At FIRST's 2010 conference you can help us map how we achieve this step change, and how we persuade our parent organizations, at a time when cost-cutters are everywhere on the loose, that there's real ROI to be had from this transformation.
And you can put your shoulder to the wheel of our continuing attempts to educate the naive and vulnerable world outside. As one senior law-enforcer told a previous FIRST conference:
"We need a big educational campaign, and I mean big. We need commercials on TV; we need something as persuasive and ubiquitous as the campaigns that warn against the dangers of tobacco."
"Because e-crime nowadays, even if it isn't in a direct way seriously injurious to your health, is directly and seriously injurious to your wealth and survival, and your organizations, too."
As a global organization, FIRST is proud to hold its 2010 conference in a leading international city. Miami combines all the attributes of a modern urban resort, offering top-rated business amenities, with the idyllic delights of the tropics. Our venue, the Intercontinental Miami, is described as "the grand dame of downtown hotels," and is just through with a $34-million renovation which included the upgrade and redesign of its 65,000 square feet of meeting space.

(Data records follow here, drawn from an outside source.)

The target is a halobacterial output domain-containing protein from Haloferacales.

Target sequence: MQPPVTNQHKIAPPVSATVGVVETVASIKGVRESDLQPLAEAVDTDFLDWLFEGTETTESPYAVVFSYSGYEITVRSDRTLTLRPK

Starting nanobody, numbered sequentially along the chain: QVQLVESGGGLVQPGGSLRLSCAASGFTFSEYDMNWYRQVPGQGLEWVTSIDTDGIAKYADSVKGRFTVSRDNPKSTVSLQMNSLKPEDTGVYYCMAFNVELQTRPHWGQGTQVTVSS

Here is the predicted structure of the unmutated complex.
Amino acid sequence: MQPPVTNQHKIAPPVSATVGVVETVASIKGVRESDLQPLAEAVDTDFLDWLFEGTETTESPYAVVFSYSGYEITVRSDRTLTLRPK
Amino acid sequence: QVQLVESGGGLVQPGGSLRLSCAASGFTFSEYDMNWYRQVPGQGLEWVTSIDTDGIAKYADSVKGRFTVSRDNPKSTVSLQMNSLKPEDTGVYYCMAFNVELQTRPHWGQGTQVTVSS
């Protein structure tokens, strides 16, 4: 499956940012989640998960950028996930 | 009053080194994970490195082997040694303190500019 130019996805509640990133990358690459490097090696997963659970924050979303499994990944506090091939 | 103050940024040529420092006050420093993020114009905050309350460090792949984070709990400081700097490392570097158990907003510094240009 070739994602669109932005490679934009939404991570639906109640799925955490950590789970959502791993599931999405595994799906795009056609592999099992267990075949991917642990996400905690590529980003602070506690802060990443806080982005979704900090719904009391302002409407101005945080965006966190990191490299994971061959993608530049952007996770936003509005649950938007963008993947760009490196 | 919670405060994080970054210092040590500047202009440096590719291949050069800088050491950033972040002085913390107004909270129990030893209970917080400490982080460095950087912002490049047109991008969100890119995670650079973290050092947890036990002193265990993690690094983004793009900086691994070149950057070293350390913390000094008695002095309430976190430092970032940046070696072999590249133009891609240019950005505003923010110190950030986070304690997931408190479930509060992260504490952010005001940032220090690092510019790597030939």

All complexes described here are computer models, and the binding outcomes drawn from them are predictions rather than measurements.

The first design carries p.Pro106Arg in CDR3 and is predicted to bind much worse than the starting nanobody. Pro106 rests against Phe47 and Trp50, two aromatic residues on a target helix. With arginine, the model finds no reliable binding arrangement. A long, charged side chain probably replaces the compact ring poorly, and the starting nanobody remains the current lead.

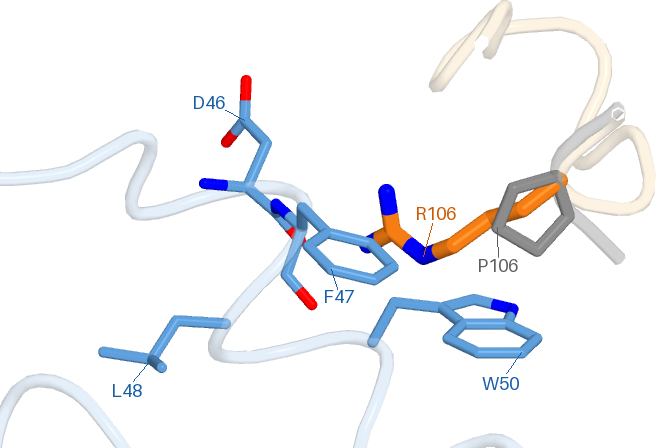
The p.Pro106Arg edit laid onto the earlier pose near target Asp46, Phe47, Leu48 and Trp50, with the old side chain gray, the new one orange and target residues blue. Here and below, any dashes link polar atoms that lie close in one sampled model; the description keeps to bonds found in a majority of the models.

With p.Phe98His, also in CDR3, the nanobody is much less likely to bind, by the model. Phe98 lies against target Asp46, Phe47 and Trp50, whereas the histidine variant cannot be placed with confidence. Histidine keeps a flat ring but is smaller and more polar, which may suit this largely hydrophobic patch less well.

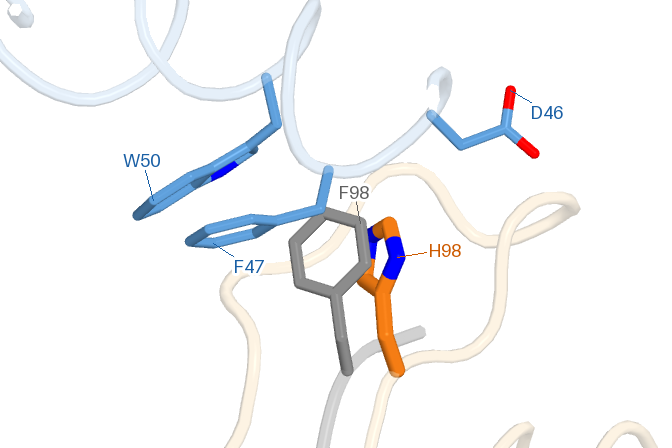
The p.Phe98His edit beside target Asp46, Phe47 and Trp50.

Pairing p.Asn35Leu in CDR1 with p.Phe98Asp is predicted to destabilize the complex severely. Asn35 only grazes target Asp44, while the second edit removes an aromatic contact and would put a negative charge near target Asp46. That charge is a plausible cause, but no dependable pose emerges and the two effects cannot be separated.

Sympathetic delegates will not be unaware that Miami has also had its share of vulnerabilities -- upon which it capitalized with entrepreneurial flair to become a worldwide star of law-and-order TV.
Also on the agenda are:
- Specialist tracks with increased focus on Management, Incident Response and Technical topics relevant to CSIRTs.
- Case Studies—Lessons learned in dealing with real events, from discovery to remediation. Share practical experiences in dealing with cyber incidents along with the tools that provided most valuable.
- Special Interest Group (SIG) meetings.
- Vendor Showcase where vendors demonstrate their equipment.
Writing about FIRST, the leading British commentator David Lacey declared in Computer Weekly:
Of all the security clubs and associations, the one that impresses me most is FIRST http://www.first.org, the Forum for Incident Response and Security Teams. Why? Because it's focused, born out of real business requirements and it's highly selective, i.e. you have to be sponsored and audited to gain membership. FIRST is not a club that exists to make an income for its organizers. It's an international community that serves a real purpose: helping Government, Industry and Academia to respond quickly and effectively to new security threats. So I have no hesitation in recommending that you book a space in your busy diary to attend their Annual Conference.